The Bank of England is seen, with a statue in the foreground in the City of London December 16, 2014. REUTERS/Toby Melville

LONDON (Reuters) - The Bank of England is in no rush to hike interest rates and when it does, the increase could be as slow as half a percentage point a year, the central bank's chief economist Andy Haldane said in an interview published on Wednesday.

"We are in no rush to raise rates, the recovery is taking hold nicely. The last thing we want to do is knock the stuffing out of that," Haldane told the Daily Post newspaper of north Wales.

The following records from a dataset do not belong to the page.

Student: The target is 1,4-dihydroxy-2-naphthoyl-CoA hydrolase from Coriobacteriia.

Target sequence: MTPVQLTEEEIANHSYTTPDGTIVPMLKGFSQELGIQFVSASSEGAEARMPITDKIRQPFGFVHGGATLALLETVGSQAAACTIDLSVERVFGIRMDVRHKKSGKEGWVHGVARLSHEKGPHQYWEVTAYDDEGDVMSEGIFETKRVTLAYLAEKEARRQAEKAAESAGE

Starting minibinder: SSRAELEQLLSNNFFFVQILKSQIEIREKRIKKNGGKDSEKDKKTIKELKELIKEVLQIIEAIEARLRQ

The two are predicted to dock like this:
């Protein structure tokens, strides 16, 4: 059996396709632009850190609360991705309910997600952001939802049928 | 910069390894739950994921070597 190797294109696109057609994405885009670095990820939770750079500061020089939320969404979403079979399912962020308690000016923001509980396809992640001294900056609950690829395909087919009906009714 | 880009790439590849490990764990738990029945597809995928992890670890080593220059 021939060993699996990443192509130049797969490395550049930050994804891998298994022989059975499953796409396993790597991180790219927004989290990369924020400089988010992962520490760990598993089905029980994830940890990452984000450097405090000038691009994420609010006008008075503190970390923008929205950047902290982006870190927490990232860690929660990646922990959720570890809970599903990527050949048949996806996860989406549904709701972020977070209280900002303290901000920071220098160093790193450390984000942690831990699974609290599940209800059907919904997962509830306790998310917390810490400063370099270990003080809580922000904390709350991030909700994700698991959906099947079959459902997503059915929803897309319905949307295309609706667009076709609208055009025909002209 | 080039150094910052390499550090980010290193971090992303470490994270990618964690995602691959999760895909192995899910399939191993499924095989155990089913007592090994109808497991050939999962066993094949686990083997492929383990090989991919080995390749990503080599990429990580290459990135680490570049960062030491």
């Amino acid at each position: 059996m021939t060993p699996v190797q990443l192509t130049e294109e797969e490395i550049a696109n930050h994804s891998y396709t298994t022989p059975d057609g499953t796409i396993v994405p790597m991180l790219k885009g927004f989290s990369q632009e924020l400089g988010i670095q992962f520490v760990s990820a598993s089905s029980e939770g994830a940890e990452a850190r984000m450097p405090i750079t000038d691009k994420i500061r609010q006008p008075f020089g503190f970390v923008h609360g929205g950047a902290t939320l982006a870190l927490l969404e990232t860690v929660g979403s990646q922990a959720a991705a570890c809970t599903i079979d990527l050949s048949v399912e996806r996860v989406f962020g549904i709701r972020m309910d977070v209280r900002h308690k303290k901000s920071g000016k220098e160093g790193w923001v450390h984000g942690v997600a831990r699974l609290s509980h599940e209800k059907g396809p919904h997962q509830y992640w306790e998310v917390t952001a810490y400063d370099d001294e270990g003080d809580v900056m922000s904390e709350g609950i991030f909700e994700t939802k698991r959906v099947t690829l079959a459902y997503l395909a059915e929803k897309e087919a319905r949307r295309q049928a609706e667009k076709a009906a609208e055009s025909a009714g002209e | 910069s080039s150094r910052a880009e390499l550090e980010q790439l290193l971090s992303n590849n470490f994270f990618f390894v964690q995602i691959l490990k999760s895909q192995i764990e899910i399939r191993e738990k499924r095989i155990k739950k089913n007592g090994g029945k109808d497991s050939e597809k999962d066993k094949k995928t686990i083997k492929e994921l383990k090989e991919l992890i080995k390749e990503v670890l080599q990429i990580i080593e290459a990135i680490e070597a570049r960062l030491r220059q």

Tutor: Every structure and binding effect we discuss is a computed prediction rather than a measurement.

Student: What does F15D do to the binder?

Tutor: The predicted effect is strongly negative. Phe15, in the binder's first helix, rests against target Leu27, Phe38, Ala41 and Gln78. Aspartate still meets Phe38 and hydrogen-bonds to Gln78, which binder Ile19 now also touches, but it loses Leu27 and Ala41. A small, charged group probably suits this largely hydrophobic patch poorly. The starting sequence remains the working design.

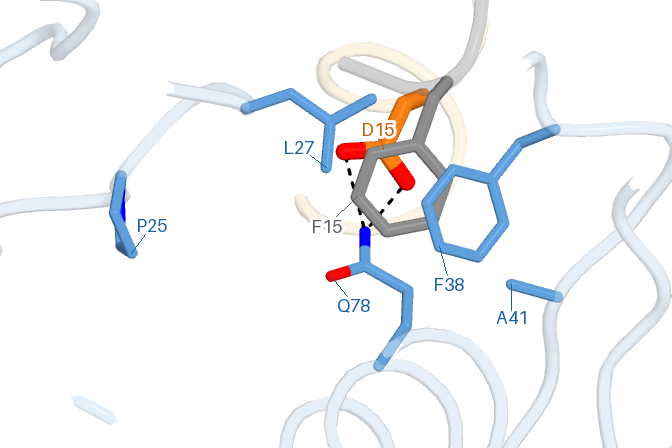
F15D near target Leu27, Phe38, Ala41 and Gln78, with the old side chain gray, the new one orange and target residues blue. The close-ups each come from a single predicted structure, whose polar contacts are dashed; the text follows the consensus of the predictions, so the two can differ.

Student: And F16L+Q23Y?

"They are historically low and they won't stay like that forever but when that rise comes it is going to be very gradual. It could be half a percent a year for several years."

The Bank of England has kept interest rates at a record low 0.5 percent for nearly six years since the depths of the global financial crisis.

Haldane, who sits on the Monetary Policy Committee (MPC), said the Bank was clear that it did not foresee interest rates returning to the high levels of the 1980s or 1990s.

"Maybe the new normal for rates might be 2 percent or 3 percent, maybe 4 percent."

Last week BoE Governor Mark Carney said interest rates would need to rise over the course of the next three years to stop inflation from overshooting the Bank's 2 percent target.

And in remarks published on Monday, MPC member Kristin Forbes said British interest rates may rise sooner than many people expect if inflation rebounds strongly after its recent sharp fall.

Haldane said the signs around the British economy were positive.

"No one is saying we are in a boom and that they are seeing runaway growth. But is it good growth, resilient growth? Yes."